- _Your objective_
Across the records below, count every line that contains the string "Analyst", then report the count alone.

(Source data)

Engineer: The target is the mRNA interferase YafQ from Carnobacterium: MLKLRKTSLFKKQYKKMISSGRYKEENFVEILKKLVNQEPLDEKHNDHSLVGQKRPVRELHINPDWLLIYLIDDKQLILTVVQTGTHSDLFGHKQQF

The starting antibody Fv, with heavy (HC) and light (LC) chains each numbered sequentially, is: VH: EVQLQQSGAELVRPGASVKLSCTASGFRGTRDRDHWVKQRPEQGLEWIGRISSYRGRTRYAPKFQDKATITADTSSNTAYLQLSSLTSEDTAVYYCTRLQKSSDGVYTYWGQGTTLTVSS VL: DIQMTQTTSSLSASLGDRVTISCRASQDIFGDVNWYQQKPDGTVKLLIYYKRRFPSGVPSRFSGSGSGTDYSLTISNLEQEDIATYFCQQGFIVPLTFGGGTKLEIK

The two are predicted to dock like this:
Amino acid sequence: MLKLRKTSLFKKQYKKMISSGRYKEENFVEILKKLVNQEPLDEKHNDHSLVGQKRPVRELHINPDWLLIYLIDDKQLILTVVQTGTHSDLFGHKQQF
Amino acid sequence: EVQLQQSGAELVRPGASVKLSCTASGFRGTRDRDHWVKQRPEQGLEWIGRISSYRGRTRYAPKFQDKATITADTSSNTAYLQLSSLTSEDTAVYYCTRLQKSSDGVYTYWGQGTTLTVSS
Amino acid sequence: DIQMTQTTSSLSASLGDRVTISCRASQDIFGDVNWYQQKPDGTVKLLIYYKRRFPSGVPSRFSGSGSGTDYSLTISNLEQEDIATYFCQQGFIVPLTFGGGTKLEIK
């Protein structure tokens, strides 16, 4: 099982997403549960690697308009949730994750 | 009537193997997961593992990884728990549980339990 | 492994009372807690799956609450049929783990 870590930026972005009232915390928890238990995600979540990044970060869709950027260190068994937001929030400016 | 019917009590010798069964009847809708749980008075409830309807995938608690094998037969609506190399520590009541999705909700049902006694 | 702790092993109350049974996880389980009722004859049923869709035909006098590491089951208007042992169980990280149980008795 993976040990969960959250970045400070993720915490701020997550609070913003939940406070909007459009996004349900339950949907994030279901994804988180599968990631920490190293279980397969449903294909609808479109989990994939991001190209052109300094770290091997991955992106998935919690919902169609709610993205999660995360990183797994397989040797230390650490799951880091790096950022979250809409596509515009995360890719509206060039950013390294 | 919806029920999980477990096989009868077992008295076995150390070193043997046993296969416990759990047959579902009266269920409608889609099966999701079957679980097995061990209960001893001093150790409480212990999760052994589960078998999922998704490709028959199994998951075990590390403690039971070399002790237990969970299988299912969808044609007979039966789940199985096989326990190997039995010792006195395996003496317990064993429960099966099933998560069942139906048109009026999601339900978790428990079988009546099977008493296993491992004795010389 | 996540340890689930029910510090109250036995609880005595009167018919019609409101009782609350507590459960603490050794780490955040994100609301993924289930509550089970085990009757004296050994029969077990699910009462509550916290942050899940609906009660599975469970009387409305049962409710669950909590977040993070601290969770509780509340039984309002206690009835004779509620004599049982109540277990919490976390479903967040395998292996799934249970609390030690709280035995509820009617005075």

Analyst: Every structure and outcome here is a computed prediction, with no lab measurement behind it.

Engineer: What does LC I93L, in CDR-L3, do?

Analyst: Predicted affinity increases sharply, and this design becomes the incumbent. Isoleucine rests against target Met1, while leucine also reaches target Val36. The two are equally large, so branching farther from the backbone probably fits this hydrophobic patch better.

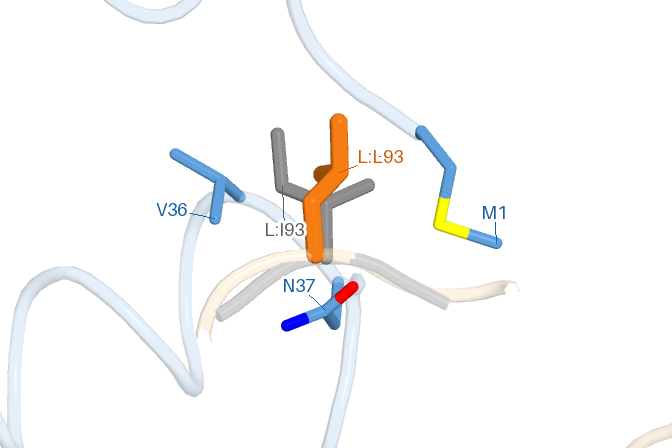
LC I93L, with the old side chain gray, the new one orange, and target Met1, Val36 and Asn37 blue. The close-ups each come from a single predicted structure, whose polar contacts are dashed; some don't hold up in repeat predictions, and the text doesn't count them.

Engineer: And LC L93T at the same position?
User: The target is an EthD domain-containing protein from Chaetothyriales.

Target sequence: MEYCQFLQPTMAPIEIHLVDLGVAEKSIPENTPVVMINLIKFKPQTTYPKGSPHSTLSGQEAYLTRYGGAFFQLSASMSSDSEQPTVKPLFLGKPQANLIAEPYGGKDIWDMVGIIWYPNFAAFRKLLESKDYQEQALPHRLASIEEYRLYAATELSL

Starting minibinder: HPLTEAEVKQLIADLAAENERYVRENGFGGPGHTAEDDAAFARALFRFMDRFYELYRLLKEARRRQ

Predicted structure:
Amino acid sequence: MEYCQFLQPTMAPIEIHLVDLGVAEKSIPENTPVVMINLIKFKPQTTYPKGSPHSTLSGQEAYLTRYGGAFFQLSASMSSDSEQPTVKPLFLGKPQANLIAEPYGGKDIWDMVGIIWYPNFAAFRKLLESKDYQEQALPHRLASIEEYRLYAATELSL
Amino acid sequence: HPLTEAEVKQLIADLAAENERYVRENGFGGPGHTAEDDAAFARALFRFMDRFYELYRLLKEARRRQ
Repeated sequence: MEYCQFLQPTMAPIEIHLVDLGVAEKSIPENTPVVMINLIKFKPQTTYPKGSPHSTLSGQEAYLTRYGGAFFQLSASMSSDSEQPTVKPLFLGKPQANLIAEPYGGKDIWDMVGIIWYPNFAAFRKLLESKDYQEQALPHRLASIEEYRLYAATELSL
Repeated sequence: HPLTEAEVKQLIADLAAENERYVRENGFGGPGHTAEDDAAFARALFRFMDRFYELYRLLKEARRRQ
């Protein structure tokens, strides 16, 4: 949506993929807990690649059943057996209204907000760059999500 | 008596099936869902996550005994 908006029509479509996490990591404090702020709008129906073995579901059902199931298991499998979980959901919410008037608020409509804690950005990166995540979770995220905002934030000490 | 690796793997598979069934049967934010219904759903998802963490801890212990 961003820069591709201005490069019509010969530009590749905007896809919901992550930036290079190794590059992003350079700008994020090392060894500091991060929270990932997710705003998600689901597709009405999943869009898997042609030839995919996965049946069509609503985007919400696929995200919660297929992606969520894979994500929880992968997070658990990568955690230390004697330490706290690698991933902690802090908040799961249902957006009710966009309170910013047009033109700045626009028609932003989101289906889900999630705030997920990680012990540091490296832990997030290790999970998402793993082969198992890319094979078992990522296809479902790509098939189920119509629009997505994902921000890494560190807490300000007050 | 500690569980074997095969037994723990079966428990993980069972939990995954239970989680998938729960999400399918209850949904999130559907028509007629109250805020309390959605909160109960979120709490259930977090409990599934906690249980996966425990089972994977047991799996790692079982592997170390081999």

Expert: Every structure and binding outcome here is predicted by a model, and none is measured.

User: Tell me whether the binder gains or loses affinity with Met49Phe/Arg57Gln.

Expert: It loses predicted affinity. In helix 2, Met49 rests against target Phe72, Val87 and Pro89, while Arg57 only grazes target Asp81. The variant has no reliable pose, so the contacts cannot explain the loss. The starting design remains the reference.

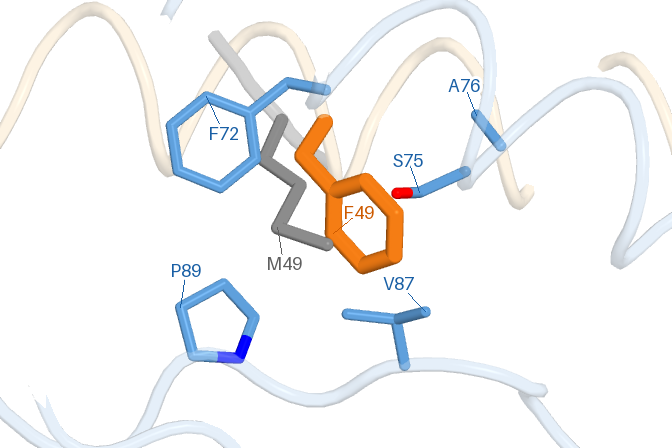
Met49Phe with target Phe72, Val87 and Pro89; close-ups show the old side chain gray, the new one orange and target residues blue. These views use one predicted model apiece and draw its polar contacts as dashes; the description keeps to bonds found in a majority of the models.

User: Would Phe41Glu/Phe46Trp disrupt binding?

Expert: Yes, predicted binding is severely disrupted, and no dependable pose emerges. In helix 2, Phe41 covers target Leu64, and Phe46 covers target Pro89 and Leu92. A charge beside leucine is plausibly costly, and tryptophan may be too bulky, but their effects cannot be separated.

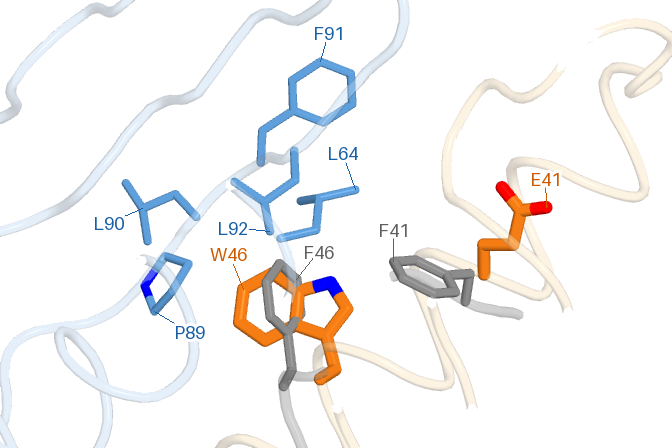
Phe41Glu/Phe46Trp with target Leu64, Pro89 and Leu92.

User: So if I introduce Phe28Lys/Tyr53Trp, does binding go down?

- _Exercise answer_
2